PROVIDED INFORMATION
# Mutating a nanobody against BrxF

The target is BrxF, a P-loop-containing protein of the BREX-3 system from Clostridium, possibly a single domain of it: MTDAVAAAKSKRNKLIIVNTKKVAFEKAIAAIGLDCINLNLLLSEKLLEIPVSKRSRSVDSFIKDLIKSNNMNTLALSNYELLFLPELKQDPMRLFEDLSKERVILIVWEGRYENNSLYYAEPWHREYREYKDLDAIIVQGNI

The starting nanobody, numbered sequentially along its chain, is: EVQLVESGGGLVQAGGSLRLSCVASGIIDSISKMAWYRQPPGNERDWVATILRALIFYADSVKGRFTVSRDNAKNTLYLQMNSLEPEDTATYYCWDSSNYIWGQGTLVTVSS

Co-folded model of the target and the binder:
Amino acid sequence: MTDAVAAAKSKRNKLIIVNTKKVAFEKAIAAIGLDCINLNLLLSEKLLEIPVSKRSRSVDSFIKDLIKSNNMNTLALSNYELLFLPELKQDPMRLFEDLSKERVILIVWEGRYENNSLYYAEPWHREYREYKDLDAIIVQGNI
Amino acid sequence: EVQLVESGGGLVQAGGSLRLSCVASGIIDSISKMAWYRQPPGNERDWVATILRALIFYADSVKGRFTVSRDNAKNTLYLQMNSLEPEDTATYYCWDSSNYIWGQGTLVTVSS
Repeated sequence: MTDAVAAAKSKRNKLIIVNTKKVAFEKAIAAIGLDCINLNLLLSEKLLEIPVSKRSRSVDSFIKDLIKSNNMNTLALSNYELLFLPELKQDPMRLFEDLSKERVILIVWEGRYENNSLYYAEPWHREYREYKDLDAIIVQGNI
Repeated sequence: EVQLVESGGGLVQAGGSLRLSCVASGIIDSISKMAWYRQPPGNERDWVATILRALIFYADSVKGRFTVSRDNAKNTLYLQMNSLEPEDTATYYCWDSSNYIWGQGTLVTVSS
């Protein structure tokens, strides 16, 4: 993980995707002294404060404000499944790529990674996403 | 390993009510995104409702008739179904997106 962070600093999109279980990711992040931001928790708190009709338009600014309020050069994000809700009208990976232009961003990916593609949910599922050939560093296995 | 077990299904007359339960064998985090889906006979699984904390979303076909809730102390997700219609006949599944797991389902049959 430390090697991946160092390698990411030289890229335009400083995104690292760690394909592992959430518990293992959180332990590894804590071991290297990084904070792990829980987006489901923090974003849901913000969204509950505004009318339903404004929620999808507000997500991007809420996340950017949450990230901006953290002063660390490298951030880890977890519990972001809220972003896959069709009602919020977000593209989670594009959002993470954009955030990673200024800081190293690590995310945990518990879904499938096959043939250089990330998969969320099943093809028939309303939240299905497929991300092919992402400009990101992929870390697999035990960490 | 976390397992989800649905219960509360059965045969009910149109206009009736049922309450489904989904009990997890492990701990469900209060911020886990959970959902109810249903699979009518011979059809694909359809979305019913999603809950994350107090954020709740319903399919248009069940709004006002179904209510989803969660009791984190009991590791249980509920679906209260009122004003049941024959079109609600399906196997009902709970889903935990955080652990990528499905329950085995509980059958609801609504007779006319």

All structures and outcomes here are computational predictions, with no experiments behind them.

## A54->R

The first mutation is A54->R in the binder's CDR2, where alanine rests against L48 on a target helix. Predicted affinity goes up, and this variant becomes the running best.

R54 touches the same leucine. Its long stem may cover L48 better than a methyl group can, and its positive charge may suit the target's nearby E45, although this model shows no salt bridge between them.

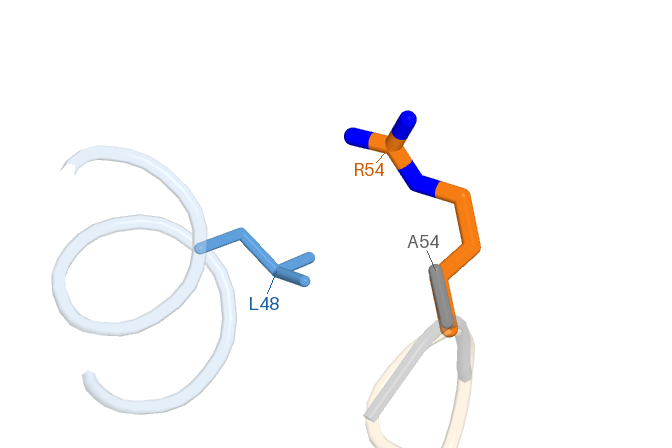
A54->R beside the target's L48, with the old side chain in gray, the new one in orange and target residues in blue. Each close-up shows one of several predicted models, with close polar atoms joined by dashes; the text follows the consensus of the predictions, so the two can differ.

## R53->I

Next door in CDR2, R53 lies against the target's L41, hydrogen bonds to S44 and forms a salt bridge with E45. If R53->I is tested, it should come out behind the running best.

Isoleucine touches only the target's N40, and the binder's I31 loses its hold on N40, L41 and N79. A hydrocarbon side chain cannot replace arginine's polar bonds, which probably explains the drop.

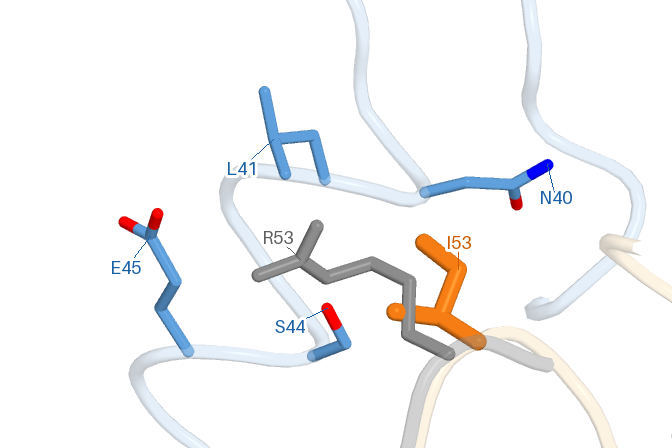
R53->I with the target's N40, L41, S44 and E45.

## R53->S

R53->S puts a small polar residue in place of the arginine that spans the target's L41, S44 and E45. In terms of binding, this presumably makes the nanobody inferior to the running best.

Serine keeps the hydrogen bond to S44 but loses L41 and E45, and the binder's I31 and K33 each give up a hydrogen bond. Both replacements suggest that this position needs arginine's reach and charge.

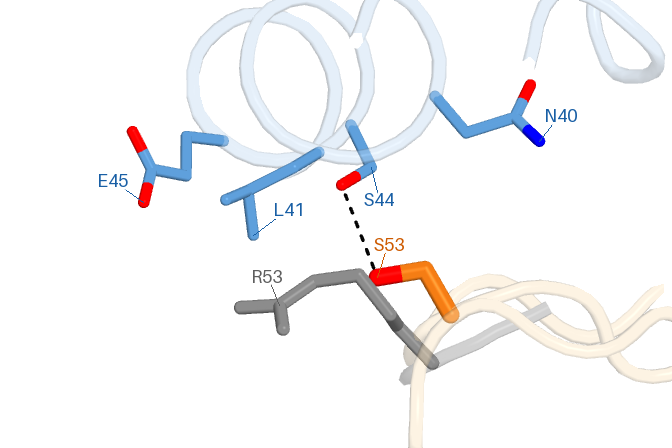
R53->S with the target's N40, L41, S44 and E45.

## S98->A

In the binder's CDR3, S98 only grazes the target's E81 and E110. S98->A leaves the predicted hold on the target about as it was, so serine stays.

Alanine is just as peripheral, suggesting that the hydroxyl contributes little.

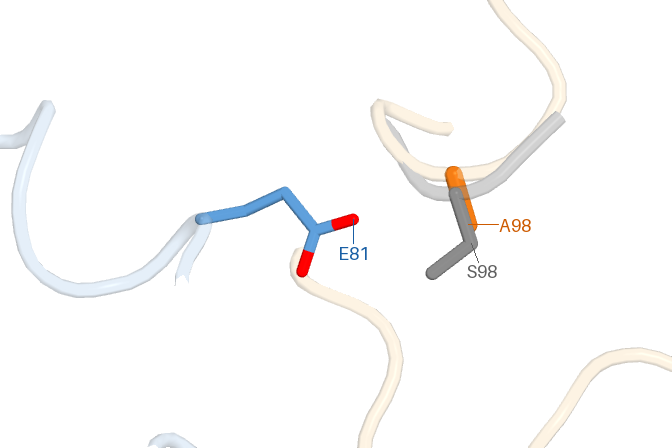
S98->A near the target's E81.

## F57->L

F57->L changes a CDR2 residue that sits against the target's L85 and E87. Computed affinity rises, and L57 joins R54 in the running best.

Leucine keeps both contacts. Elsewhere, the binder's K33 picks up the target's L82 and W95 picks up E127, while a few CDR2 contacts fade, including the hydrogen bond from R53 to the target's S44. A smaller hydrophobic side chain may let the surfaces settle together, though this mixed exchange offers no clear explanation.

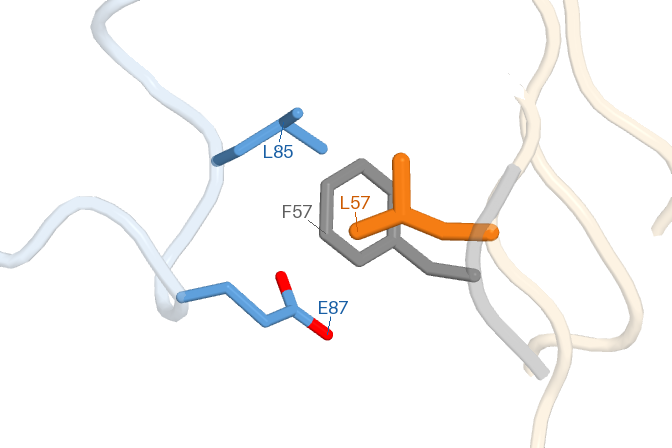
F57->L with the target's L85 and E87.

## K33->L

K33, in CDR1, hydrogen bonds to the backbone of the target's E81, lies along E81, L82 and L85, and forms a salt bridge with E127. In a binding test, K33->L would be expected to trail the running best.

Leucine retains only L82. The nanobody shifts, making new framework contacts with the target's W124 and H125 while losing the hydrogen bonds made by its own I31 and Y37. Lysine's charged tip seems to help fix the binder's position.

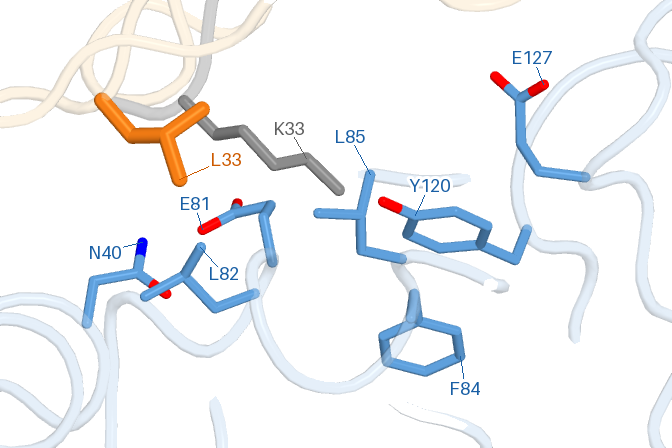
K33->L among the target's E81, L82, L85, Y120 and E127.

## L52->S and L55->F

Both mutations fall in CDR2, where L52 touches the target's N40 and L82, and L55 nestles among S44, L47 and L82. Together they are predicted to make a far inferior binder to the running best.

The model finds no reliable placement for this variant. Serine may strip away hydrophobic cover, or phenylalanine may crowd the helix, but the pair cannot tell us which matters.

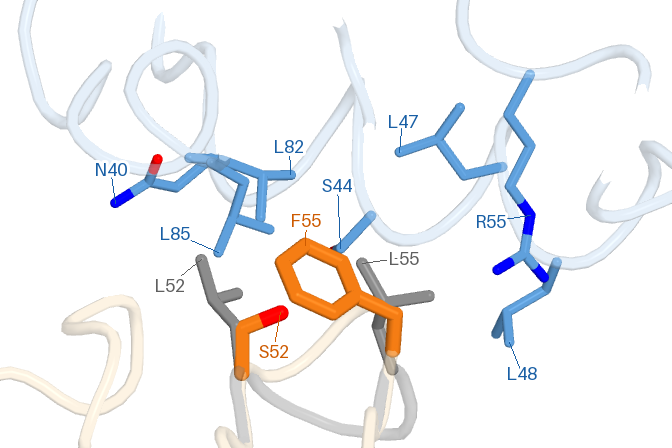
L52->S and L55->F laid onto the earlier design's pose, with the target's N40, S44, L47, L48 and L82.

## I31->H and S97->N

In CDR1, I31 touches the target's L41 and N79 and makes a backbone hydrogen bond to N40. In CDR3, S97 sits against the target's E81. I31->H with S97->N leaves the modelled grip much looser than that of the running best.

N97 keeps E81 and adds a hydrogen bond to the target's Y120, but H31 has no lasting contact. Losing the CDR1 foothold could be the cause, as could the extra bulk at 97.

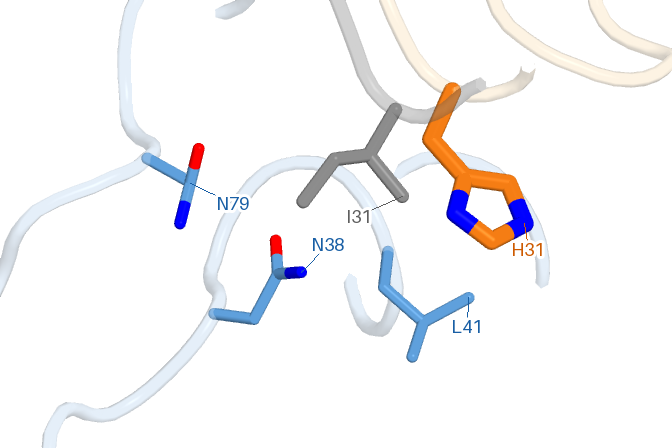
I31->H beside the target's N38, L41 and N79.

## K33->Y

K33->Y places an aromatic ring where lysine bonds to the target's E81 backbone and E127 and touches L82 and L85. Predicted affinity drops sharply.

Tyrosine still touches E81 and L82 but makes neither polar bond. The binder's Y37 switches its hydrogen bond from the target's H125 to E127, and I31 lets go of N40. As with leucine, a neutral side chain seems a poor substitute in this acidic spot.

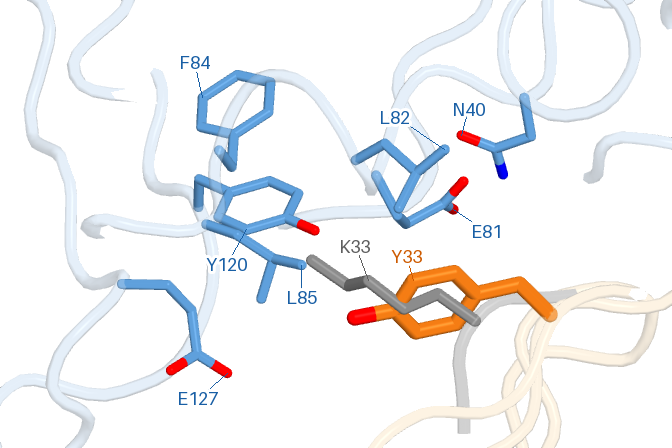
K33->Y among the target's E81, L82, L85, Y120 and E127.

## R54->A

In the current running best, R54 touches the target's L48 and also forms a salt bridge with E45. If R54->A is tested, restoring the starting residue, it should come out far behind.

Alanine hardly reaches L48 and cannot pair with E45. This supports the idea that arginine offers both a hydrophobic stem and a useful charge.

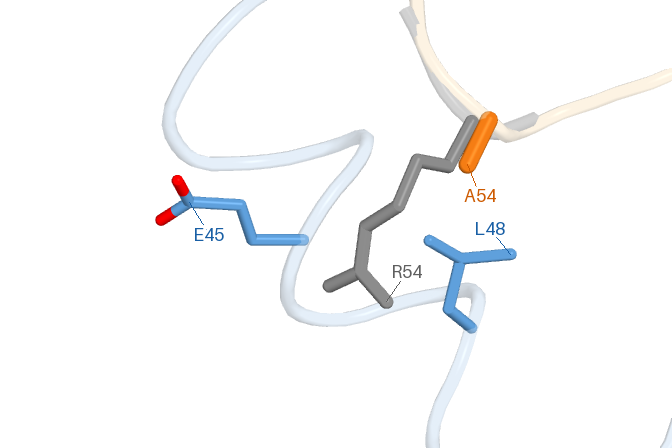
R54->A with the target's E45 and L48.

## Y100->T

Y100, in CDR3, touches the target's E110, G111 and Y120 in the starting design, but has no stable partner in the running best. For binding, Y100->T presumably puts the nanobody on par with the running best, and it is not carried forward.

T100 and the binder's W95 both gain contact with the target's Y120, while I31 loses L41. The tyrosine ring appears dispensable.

EXERCISE OBJECTIVE
Copy exactly the material above from the line with "Alanine is just" to the line with "## L52->S and L55->F", ends included, and nothing else. Leave out any picture.

SOLUTION TO THE EXERCISE
Alanine is just as peripheral, suggesting that the hydroxyl contributes little.

S98->A near the target's E81.

## F57->L

F57->L changes a CDR2 residue that sits against the target's L85 and E87. Computed affinity rises, and L57 joins R54 in the running best.

Leucine keeps both contacts. Elsewhere, the binder's K33 picks up the target's L82 and W95 picks up E127, while a few CDR2 contacts fade, including the hydrogen bond from R53 to the target's S44. A smaller hydrophobic side chain may let the surfaces settle together, though this mixed exchange offers no clear explanation.

F57->L with the target's L85 and E87.

## K33->L

K33, in CDR1, hydrogen bonds to the backbone of the target's E81, lies along E81, L82 and L85, and forms a salt bridge with E127. In a binding test, K33->L would be expected to trail the running best.

Leucine retains only L82. The nanobody shifts, making new framework contacts with the target's W124 and H125 while losing the hydrogen bonds made by its own I31 and Y37. Lysine's charged tip seems to help fix the binder's position.

K33->L among the target's E81, L82, L85, Y120 and E127.

## L52->S and L55->F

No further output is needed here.